Quando o homem parou para olhar ao redor, Yu Sheng já havia sumido.
“É aquele da Academia Mo!”
“Vamos pegá-lo, dar tempo para o chefe Han e os outros!”
Mal entrou em um canto, Yu Sheng cruzou com alguns calouros da Academia Lingwu, que avançaram animados, ávidos pelo confronto.
“Quero ver se os alunos da Academia Mo são realmente fortes...”
Antes que terminassem a frase, todos tombaram ao chão, segurando o abdômen.
Nem ao menos conseguiram deter Yu Sheng por um segundo sequer, restando-lhes apenas observar, impotentes, enquanto ele se afastava.
Nessa perseguição pela cidade, ficou evidente a importância da força individual e da capacidade de improviso.
Li Yihan não era o mais rápido, mas avançava de forma constante, integrando o primeiro grupo de estudantes.
Depois vinha Han Jue, que, apesar dos cinco minutos de imobilização no Departamento de Educação, corria velozmente, sempre pelo caminho mais direto e óbvio.
Ele não fazia questão de esconder sua estratégia.
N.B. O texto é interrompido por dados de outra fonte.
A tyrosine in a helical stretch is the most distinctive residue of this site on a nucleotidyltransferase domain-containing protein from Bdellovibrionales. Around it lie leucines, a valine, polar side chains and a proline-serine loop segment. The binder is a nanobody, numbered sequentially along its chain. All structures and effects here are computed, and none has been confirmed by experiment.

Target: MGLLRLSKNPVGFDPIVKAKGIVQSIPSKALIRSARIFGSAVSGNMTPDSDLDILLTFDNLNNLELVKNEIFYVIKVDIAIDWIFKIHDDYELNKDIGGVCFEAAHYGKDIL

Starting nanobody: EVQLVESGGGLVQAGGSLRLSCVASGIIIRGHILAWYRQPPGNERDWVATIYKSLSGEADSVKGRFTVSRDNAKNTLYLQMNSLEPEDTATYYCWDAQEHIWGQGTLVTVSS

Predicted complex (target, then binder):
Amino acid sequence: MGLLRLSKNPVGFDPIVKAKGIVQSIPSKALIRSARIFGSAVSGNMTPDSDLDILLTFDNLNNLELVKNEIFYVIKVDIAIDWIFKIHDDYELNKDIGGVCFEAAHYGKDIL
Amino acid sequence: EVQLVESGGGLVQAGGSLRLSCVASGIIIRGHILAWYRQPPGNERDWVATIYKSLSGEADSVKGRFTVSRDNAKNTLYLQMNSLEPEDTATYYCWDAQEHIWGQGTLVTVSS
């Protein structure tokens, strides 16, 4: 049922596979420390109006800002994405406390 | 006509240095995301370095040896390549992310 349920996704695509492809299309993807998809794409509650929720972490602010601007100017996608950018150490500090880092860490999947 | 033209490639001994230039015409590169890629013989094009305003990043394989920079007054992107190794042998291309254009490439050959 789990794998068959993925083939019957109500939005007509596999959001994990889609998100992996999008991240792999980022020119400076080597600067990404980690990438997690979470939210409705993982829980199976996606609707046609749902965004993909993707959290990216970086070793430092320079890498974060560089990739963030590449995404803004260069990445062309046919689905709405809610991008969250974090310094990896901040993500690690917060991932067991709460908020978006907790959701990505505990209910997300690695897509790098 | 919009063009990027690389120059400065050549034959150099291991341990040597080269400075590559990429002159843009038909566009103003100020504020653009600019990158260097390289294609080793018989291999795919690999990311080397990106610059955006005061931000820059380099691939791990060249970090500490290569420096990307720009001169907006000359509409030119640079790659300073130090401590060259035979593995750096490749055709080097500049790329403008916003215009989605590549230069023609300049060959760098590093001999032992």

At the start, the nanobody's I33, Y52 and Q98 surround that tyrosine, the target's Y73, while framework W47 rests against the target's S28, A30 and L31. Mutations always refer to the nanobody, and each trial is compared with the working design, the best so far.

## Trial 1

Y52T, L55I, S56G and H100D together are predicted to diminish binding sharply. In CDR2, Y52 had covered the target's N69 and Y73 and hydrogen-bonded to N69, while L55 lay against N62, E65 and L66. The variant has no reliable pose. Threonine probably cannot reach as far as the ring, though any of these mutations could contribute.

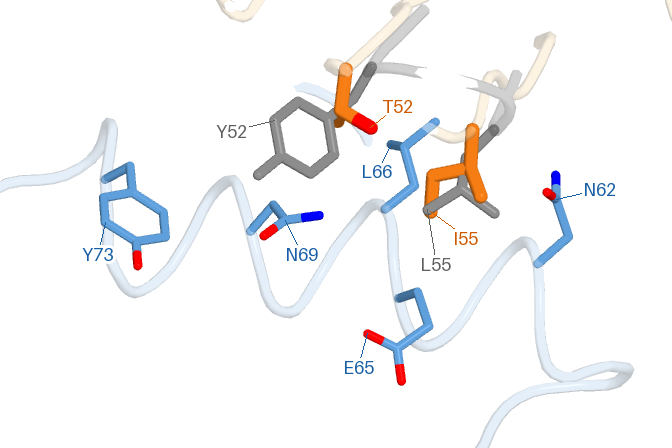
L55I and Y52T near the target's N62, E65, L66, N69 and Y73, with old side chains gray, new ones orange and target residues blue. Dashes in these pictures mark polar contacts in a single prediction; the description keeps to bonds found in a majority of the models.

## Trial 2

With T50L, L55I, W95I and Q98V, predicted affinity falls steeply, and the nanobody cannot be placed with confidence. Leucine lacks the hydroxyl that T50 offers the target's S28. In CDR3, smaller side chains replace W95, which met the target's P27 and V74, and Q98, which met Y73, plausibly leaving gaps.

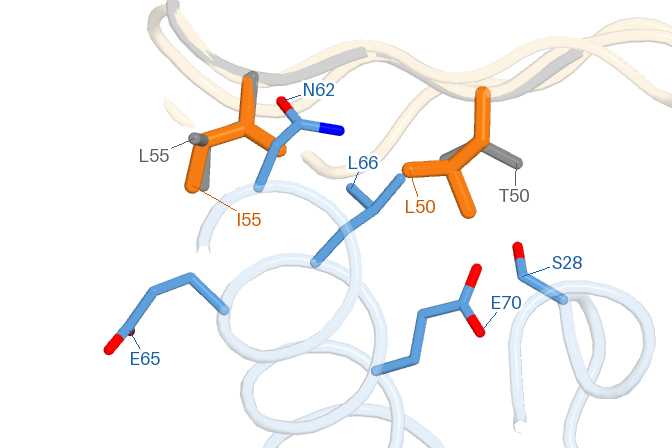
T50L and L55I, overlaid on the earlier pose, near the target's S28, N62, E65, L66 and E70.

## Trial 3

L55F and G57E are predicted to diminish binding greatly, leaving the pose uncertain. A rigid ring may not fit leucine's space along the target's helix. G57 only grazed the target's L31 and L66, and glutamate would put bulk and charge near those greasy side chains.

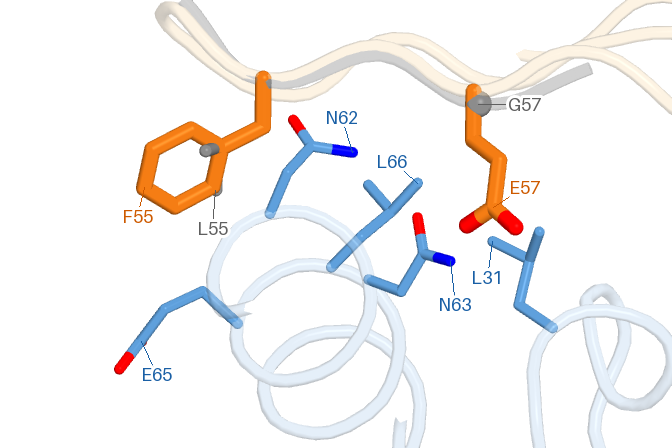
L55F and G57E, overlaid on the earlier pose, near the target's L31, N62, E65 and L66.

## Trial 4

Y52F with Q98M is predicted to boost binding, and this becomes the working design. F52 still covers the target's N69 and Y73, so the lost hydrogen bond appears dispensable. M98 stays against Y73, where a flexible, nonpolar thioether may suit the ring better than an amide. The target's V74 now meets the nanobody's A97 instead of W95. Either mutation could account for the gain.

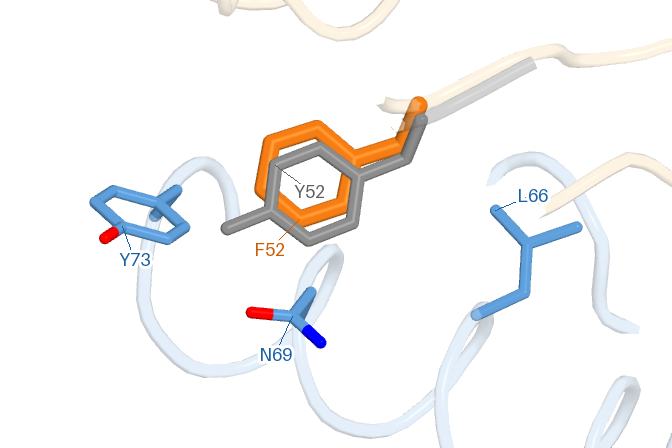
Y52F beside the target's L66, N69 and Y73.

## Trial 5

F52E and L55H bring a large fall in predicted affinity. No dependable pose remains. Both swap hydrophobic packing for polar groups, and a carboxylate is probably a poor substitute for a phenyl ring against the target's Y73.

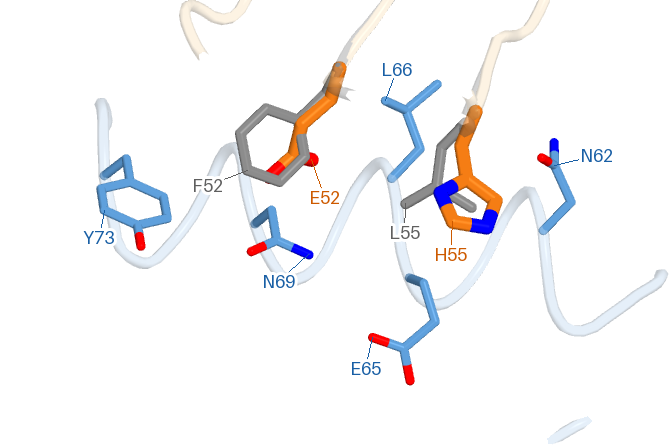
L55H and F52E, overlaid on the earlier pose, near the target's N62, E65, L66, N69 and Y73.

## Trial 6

Se alguém tentava barrá-lo, competia em velocidade e resistência, aceitando tranquilamente a possibilidade de ficar mais cinco minutos parado.
Afinal, correndo em linha reta, era rápido.
Com esse estilo meio trapaceiro, estava à frente do segundo pelotão.
O caso mais insólito era o de um calouro de uma pequena academia, que, não se sabe como, arranjou roupas de mendigo, cobriu-se, curvou as costas, pegou uma tigela e saiu desfilando pela rua. Logo foi pego.
Até o momento em que foi imobilizado, ele ainda não havia entendido o propósito do rastreador.
O vice-diretor pairava sobre a cidade, rádio na mão, olhos semicerrados, empolgados:
“Equipe um da Guarda, rua Kuan, quatro estudantes fugindo para o leste, cerquem-nos.”
“Rua Huainan, terceira equipe da reserva, emboscada na esquina. Assim que aqueles dois ratos saírem, agarrem-nos.”
“Veja só, jogar esse jogo ao vivo é realmente divertido.”
“No computador era tão frustrante...”
O rosto do vice-diretor transbordava satisfação. Parecia recordar das tentativas frustradas de jogar no computador, sendo sempre capturado, e agora comandava com entusiasmo crescente.
Era como se...
Na verdade, ele era o verdadeiro jogador dessa grande simulação de eliminação urbana.
Os outros... eram apenas personagens secundários!
“Ora, ora, ainda há dois que nunca foram imobilizados?”
“Interessante...”
O vice-diretor observava, excitado, os dois vultos distantes, cujos rastreadores ainda brilhavam em verde, tornando-se cada vez mais entusiasmado, até mesmo um pouco obcecado.